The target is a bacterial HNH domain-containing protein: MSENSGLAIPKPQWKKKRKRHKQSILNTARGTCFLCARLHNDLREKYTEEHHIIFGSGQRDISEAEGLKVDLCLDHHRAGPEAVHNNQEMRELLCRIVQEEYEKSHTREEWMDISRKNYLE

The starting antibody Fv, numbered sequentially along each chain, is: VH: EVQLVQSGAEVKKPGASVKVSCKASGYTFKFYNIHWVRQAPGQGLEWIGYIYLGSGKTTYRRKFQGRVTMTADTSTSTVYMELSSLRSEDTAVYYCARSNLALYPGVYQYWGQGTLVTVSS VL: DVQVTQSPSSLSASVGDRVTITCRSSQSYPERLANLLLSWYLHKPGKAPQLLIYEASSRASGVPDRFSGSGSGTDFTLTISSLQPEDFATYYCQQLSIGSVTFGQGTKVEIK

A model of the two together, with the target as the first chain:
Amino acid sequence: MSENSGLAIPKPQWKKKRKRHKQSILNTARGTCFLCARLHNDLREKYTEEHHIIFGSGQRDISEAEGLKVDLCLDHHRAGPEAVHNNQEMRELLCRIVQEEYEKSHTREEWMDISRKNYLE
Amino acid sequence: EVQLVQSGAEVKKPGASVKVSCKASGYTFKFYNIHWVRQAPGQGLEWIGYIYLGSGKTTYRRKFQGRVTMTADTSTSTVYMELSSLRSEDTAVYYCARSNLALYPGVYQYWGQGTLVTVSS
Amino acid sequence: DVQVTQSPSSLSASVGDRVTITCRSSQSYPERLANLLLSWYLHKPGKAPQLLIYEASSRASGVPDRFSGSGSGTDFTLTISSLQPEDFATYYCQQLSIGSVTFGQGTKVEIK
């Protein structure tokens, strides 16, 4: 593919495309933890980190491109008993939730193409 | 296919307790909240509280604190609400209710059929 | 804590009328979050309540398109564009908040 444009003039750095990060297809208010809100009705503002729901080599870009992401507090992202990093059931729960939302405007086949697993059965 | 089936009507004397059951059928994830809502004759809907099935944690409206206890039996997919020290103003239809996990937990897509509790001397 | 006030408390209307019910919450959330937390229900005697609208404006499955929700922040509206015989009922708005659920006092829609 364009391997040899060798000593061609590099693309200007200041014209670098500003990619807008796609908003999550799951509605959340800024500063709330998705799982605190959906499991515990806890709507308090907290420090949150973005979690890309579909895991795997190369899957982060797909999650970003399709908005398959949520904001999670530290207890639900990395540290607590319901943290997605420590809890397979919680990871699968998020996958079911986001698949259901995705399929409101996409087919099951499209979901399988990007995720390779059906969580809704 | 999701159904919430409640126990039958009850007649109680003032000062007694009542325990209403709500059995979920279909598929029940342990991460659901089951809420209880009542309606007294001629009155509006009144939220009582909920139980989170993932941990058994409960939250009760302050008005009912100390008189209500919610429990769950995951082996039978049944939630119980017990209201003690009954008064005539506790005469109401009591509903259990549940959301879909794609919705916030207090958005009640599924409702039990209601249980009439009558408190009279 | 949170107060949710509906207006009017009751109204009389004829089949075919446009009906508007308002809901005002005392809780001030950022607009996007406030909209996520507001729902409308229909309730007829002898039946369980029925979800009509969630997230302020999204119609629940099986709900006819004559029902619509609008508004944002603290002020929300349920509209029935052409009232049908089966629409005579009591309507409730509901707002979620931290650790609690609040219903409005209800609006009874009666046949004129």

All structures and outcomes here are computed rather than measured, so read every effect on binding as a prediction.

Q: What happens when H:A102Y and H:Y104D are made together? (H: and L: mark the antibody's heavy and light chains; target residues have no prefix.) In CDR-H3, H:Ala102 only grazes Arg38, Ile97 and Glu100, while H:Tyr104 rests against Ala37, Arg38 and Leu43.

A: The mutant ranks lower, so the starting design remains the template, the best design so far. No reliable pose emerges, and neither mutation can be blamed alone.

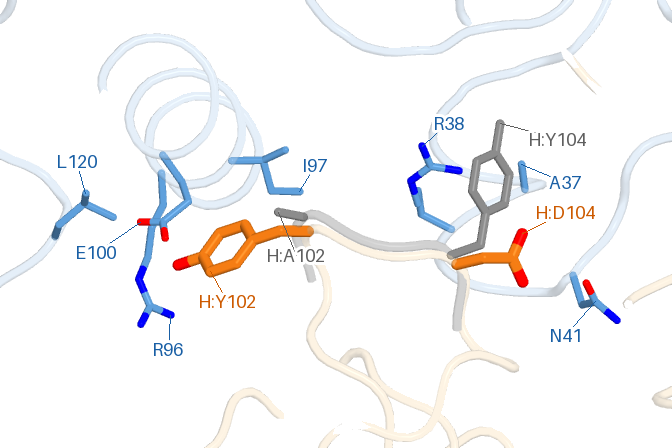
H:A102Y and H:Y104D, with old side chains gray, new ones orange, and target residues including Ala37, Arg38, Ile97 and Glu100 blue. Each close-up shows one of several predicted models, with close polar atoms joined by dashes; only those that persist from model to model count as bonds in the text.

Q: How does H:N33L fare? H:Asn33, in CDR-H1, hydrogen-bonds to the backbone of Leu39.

= = = =

Task to complete
Repeat the full set of records exactly, and output no pictures.

Answer area
The target is a bacterial HNH domain-containing protein: MSENSGLAIPKPQWKKKRKRHKQSILNTARGTCFLCARLHNDLREKYTEEHHIIFGSGQRDISEAEGLKVDLCLDHHRAGPEAVHNNQEMRELLCRIVQEEYEKSHTREEWMDISRKNYLE

The starting antibody Fv, numbered sequentially along each chain, is: VH: EVQLVQSGAEVKKPGASVKVSCKASGYTFKFYNIHWVRQAPGQGLEWIGYIYLGSGKTTYRRKFQGRVTMTADTSTSTVYMELSSLRSEDTAVYYCARSNLALYPGVYQYWGQGTLVTVSS VL: DVQVTQSPSSLSASVGDRVTITCRSSQSYPERLANLLLSWYLHKPGKAPQLLIYEASSRASGVPDRFSGSGSGTDFTLTISSLQPEDFATYYCQQLSIGSVTFGQGTKVEIK

A model of the two together, with the target as the first chain:
Amino acid sequence: MSENSGLAIPKPQWKKKRKRHKQSILNTARGTCFLCARLHNDLREKYTEEHHIIFGSGQRDISEAEGLKVDLCLDHHRAGPEAVHNNQEMRELLCRIVQEEYEKSHTREEWMDISRKNYLE
Amino acid sequence: EVQLVQSGAEVKKPGASVKVSCKASGYTFKFYNIHWVRQAPGQGLEWIGYIYLGSGKTTYRRKFQGRVTMTADTSTSTVYMELSSLRSEDTAVYYCARSNLALYPGVYQYWGQGTLVTVSS
Amino acid sequence: DVQVTQSPSSLSASVGDRVTITCRSSQSYPERLANLLLSWYLHKPGKAPQLLIYEASSRASGVPDRFSGSGSGTDFTLTISSLQPEDFATYYCQQLSIGSVTFGQGTKVEIK
């Protein structure tokens, strides 16, 4: 593919495309933890980190491109008993939730193409 | 296919307790909240509280604190609400209710059929 | 804590009328979050309540398109564009908040 444009003039750095990060297809208010809100009705503002729901080599870009992401507090992202990093059931729960939302405007086949697993059965 | 089936009507004397059951059928994830809502004759809907099935944690409206206890039996997919020290103003239809996990937990897509509790001397 | 006030408390209307019910919450959330937390229900005697609208404006499955929700922040509206015989009922708005659920006092829609 364009391997040899060798000593061609590099693309200007200041014209670098500003990619807008796609908003999550799951509605959340800024500063709330998705799982605190959906499991515990806890709507308090907290420090949150973005979690890309579909895991795997190369899957982060797909999650970003399709908005398959949520904001999670530290207890639900990395540290607590319901943290997605420590809890397979919680990871699968998020996958079911986001698949259901995705399929409101996409087919099951499209979901399988990007995720390779059906969580809704 | 999701159904919430409640126990039958009850007649109680003032000062007694009542325990209403709500059995979920279909598929029940342990991460659901089951809420209880009542309606007294001629009155509006009144939220009582909920139980989170993932941990058994409960939250009760302050008005009912100390008189209500919610429990769950995951082996039978049944939630119980017990209201003690009954008064005539506790005469109401009591509903259990549940959301879909794609919705916030207090958005009640599924409702039990209601249980009439009558408190009279 | 949170107060949710509906207006009017009751109204009389004829089949075919446009009906508007308002809901005002005392809780001030950022607009996007406030909209996520507001729902409308229909309730007829002898039946369980029925979800009509969630997230302020999204119609629940099986709900006819004559029902619509609008508004944002603290002020929300349920509209029935052409009232049908089966629409005579009591309507409730509901707002979620931290650790609690609040219903409005209800609006009874009666046949004129």

All structures and outcomes here are computed rather than measured, so read every effect on binding as a prediction.

Q: What happens when H:A102Y and H:Y104D are made together? (H: and L: mark the antibody's heavy and light chains; target residues have no prefix.) In CDR-H3, H:Ala102 only grazes Arg38, Ile97 and Glu100, while H:Tyr104 rests against Ala37, Arg38 and Leu43.

A: The mutant ranks lower, so the starting design remains the template, the best design so far. No reliable pose emerges, and neither mutation can be blamed alone.

H:A102Y and H:Y104D, with old side chains gray, new ones orange, and target residues including Ala37, Arg38, Ile97 and Glu100 blue. Each close-up shows one of several predicted models, with close polar atoms joined by dashes; only those that persist from model to model count as bonds in the text.

Q: How does H:N33L fare? H:Asn33, in CDR-H1, hydrogen-bonds to the backbone of Leu39.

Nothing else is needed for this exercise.